START DATASET CONTENT

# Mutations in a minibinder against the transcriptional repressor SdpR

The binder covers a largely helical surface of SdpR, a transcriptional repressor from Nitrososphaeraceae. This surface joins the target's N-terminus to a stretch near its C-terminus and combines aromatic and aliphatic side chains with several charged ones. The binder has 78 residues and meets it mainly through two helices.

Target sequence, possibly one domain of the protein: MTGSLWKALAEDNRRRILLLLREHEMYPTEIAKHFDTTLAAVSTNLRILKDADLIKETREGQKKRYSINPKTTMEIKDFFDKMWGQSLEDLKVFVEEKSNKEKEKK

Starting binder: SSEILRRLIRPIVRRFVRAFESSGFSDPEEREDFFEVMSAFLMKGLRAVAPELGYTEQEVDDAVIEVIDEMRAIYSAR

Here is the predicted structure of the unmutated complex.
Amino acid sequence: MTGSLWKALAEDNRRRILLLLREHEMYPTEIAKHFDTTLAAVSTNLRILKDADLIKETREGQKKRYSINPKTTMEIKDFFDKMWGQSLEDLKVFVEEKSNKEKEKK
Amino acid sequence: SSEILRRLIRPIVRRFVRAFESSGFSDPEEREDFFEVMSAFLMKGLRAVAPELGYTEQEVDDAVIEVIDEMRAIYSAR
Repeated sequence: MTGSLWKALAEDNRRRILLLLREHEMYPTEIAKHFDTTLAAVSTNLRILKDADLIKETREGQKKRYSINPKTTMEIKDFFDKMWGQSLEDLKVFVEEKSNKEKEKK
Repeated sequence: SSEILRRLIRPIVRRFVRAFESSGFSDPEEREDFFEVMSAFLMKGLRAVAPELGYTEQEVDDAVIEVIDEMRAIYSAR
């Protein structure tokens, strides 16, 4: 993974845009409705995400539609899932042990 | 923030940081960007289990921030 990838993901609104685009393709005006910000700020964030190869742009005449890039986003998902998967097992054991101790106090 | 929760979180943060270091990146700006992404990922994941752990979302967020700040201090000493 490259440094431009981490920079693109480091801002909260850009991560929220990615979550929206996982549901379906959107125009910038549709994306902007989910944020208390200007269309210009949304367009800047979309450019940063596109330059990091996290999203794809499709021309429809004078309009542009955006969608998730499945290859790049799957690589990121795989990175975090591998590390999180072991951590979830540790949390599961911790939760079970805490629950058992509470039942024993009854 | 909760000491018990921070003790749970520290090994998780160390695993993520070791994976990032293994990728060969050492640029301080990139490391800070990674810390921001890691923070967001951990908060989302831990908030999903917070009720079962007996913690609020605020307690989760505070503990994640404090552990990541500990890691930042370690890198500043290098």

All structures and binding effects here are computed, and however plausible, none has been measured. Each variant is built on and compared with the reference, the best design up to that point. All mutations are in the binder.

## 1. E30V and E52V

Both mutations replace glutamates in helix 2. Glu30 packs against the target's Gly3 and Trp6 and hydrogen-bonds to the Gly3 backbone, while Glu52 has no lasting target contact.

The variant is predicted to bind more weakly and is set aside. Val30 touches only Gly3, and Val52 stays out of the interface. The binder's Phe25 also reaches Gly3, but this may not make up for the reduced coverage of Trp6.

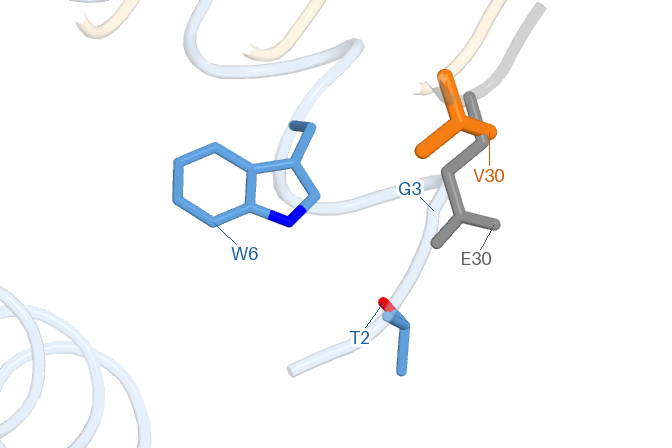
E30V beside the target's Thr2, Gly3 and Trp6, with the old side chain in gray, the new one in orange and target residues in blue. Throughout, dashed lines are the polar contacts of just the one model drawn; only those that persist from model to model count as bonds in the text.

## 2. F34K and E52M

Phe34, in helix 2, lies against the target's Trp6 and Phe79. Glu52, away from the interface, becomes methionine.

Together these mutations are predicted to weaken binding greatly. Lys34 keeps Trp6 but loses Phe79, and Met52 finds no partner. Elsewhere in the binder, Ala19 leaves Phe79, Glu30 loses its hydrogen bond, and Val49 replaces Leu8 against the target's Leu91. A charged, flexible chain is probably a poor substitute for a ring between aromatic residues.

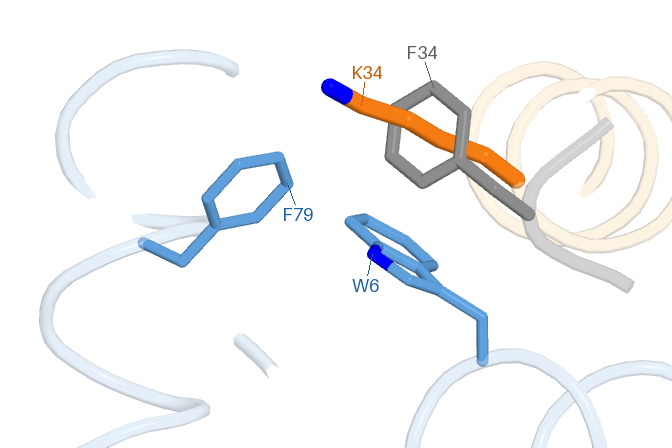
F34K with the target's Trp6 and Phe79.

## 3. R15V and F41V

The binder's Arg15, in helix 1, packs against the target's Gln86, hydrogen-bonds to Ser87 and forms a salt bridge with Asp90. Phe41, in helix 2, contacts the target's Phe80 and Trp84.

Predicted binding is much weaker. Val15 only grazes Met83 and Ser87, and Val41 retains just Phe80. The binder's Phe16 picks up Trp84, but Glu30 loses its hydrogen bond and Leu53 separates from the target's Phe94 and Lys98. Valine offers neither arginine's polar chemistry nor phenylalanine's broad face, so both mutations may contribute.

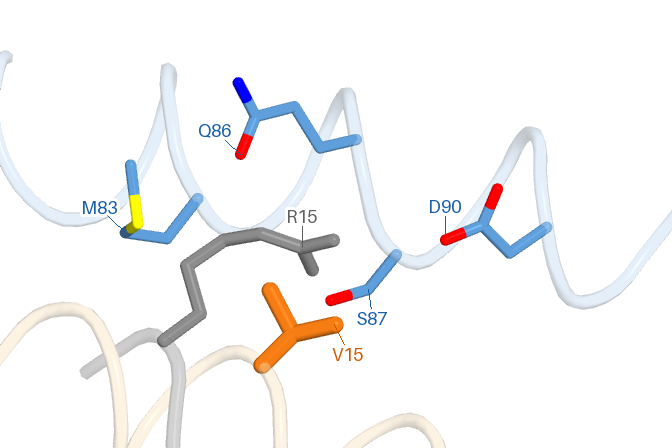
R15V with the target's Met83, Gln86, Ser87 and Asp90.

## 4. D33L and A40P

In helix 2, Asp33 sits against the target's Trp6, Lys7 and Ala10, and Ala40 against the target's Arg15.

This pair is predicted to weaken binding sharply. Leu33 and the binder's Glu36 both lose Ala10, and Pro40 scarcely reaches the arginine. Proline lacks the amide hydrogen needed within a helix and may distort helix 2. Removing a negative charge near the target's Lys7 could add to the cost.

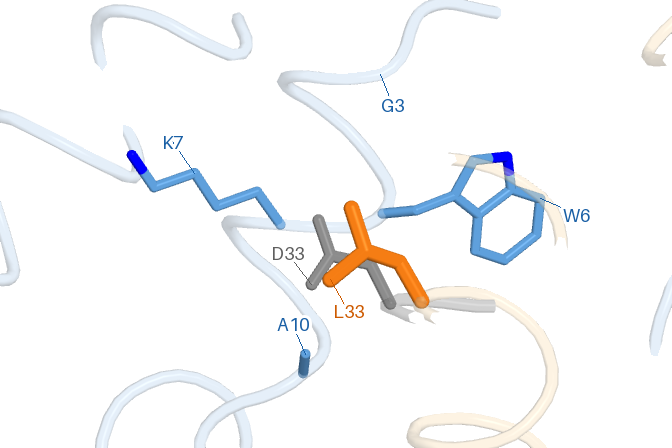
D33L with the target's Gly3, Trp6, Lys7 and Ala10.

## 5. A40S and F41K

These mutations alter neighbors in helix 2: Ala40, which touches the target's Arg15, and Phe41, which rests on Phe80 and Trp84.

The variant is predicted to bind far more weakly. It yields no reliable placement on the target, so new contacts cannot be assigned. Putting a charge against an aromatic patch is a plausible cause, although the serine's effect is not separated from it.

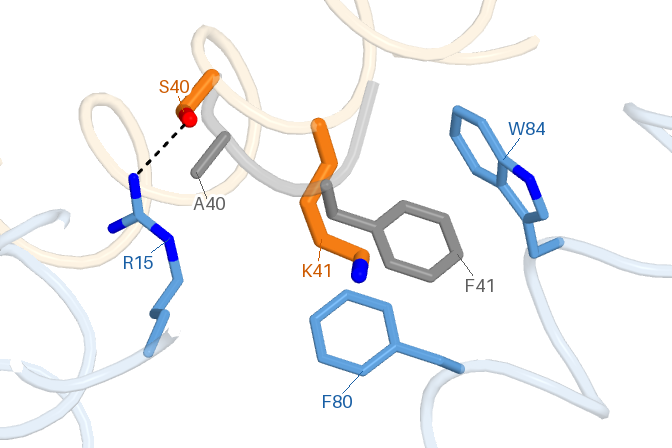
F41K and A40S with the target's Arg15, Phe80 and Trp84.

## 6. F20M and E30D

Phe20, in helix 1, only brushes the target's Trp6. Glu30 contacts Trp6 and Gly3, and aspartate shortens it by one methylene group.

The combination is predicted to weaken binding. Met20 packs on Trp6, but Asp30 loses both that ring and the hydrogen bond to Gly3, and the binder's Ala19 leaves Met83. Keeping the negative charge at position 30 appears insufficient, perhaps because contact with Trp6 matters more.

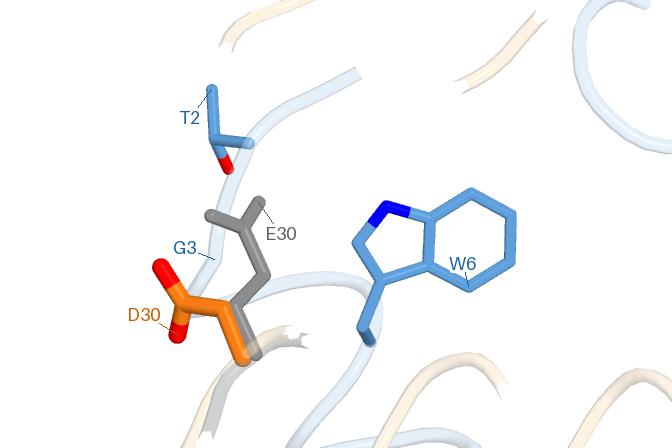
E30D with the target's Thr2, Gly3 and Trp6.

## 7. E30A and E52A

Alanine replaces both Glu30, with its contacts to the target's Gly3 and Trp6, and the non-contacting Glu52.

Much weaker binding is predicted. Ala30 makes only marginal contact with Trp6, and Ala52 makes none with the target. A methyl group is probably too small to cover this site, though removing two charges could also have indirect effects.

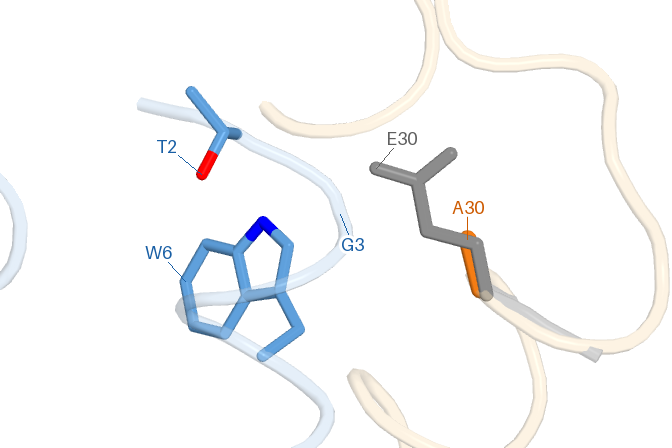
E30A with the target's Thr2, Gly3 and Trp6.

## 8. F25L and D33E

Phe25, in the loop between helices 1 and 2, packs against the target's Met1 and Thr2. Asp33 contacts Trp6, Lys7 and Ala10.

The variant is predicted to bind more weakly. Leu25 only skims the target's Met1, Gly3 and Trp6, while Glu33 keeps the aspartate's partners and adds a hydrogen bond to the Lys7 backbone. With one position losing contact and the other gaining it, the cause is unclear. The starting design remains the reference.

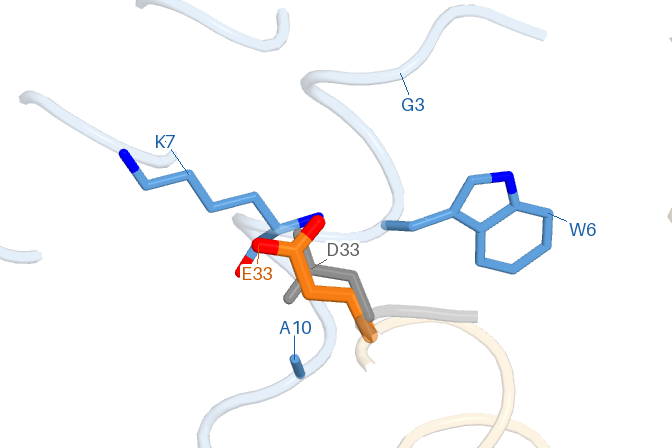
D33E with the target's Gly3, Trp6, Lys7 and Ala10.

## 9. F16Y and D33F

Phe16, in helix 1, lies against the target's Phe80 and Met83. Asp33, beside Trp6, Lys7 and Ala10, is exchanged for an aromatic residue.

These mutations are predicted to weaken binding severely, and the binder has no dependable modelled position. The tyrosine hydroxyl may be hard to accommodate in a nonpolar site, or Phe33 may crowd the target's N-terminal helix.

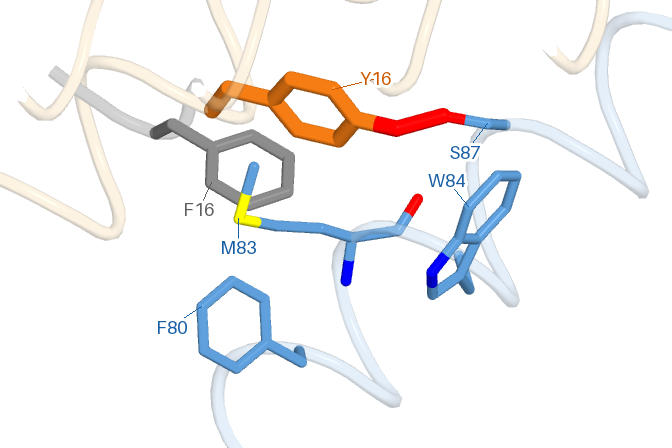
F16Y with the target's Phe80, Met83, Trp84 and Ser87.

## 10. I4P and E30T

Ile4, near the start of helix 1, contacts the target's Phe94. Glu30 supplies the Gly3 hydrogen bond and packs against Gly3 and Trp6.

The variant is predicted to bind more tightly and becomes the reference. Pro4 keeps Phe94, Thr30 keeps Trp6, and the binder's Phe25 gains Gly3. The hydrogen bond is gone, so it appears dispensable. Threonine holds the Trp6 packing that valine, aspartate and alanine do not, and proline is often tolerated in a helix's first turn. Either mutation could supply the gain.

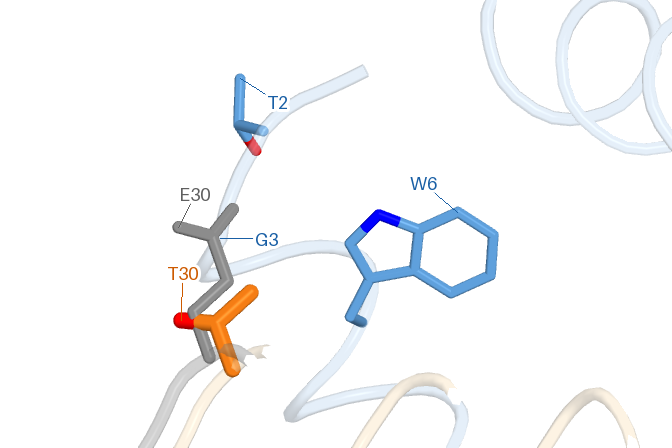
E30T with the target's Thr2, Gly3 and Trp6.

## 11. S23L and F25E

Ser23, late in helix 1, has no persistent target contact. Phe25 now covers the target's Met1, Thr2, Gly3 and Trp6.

END DATASET CONTENT
START DATASET CONTENT

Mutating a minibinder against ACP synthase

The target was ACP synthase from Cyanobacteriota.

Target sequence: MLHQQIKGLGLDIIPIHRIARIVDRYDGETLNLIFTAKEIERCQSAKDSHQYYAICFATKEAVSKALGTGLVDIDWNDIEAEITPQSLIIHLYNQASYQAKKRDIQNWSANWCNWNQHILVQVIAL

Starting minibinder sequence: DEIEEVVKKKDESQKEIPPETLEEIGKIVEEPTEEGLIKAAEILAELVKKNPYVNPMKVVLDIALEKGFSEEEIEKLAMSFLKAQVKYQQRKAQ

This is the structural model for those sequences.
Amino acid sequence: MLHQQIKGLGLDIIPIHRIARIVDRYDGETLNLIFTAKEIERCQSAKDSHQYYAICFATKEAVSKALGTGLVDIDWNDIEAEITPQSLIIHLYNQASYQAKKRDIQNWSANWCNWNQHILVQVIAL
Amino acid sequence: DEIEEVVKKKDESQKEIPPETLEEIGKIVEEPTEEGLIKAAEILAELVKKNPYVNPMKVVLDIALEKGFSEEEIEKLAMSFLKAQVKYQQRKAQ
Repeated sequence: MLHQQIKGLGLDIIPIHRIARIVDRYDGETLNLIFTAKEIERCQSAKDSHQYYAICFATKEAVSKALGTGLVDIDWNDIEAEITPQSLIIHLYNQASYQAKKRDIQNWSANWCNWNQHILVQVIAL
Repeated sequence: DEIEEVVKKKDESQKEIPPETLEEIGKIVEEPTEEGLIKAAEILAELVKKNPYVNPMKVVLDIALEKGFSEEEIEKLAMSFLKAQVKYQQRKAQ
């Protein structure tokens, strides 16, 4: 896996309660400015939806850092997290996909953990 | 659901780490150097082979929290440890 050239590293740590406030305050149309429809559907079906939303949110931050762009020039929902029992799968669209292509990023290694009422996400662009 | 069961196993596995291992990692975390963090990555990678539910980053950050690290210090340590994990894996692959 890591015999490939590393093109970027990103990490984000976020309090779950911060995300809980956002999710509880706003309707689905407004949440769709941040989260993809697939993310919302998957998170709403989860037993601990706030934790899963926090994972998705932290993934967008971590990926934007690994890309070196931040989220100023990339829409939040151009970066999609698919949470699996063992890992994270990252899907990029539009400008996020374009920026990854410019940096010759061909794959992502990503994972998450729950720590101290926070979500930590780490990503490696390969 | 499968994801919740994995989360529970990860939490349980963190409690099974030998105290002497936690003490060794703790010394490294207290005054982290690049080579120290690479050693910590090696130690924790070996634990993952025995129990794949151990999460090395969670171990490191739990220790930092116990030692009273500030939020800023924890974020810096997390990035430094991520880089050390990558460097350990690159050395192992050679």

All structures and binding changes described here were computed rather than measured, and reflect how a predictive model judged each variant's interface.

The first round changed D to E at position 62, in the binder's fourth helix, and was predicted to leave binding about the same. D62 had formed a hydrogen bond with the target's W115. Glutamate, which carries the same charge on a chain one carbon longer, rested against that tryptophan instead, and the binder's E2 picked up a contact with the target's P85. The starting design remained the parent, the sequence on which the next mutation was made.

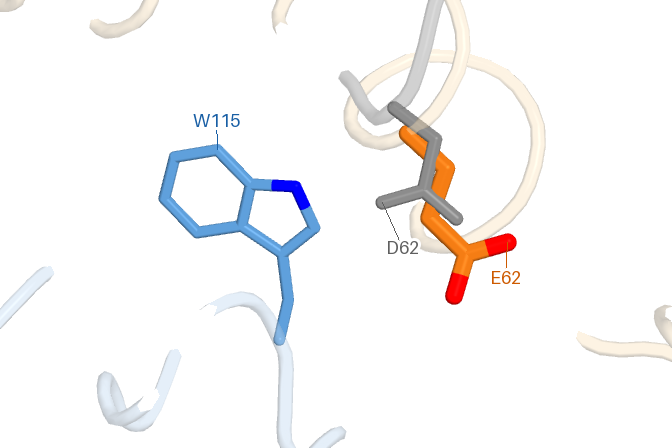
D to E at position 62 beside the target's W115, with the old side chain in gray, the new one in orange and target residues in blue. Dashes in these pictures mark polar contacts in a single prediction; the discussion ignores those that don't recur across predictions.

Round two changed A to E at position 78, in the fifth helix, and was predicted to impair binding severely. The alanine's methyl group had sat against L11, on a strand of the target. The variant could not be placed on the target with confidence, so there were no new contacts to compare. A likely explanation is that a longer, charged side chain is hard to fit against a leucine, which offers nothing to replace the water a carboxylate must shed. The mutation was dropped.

END DATASET CONTENT
START DATASET CONTENT

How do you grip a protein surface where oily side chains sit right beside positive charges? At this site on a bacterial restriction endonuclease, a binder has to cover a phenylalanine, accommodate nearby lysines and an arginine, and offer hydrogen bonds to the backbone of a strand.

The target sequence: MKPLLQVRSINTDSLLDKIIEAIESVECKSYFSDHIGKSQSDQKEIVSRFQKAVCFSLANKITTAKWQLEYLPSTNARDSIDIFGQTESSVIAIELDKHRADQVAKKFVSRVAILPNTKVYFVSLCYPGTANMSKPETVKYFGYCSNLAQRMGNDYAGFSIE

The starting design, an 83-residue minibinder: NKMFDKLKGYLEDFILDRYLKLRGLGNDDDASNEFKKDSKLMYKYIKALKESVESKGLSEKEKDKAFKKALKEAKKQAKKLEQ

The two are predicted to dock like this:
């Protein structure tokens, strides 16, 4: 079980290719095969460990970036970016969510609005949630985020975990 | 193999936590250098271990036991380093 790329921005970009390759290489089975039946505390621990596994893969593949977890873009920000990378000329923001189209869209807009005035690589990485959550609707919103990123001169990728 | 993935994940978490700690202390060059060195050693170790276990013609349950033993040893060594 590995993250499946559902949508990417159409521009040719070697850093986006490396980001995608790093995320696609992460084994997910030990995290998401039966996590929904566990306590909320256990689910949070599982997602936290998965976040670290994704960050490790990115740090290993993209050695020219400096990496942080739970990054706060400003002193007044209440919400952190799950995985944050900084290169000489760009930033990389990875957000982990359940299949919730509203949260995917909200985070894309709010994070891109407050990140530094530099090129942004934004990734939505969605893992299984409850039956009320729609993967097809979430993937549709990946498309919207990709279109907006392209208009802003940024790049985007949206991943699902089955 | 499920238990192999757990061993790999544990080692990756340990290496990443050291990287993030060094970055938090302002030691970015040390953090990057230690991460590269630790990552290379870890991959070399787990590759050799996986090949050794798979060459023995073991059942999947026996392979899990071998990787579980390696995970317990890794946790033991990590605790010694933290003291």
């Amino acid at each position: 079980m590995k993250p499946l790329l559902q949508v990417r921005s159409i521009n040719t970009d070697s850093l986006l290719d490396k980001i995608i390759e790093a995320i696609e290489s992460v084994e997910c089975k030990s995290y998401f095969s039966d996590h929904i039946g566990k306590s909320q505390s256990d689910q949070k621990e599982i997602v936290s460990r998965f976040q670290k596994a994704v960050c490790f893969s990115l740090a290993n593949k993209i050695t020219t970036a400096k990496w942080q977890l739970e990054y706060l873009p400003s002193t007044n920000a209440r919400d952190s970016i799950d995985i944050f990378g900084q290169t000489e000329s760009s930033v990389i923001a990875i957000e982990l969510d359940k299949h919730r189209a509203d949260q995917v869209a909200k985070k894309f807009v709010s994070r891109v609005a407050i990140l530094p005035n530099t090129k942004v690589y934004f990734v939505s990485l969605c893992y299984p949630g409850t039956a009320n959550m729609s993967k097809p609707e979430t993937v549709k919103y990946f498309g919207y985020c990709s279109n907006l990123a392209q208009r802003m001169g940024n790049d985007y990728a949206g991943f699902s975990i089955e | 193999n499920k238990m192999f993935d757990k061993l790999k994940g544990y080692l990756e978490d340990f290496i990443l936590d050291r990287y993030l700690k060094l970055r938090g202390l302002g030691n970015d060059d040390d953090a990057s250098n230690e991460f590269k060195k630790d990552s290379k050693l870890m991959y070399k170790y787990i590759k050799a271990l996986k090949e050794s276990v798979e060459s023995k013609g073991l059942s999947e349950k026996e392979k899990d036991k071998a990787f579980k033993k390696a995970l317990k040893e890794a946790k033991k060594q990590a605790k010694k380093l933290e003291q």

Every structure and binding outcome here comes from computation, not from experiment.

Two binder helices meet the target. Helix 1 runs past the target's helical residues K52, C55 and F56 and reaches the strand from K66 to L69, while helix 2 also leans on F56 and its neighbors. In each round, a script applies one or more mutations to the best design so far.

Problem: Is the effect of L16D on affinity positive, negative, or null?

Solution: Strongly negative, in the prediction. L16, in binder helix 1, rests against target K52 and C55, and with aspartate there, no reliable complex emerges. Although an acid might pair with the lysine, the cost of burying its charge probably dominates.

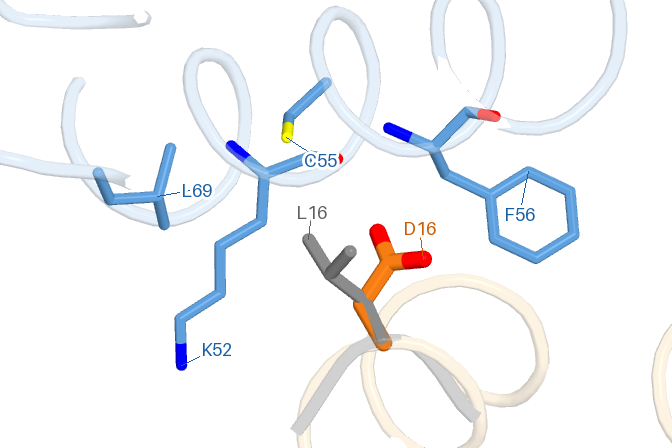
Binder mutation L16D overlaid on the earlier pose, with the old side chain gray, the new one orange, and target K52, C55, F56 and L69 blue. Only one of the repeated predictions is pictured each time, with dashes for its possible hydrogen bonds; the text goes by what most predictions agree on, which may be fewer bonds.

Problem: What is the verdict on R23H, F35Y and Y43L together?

END DATASET CONTENT

* **INSTRUCTIONS FOR THE TASK**: Please output, exactly as written, the lines above from the one holding "Ile4, near the" through the one holding "Ser23, late in", both included, with the pictures omitted.

* **YOUR SOLUTION**:
Ile4, near the start of helix 1, contacts the target's Phe94. Glu30 supplies the Gly3 hydrogen bond and packs against Gly3 and Trp6.

The variant is predicted to bind more tightly and becomes the reference. Pro4 keeps Phe94, Thr30 keeps Trp6, and the binder's Phe25 gains Gly3. The hydrogen bond is gone, so it appears dispensable. Threonine holds the Trp6 packing that valine, aspartate and alanine do not, and proline is often tolerated in a helix's first turn. Either mutation could supply the gain.

E30T with the target's Thr2, Gly3 and Trp6.

## 11. S23L and F25E

Ser23, late in helix 1, has no persistent target contact. Phe25 now covers the target's Met1, Thr2, Gly3 and Trp6.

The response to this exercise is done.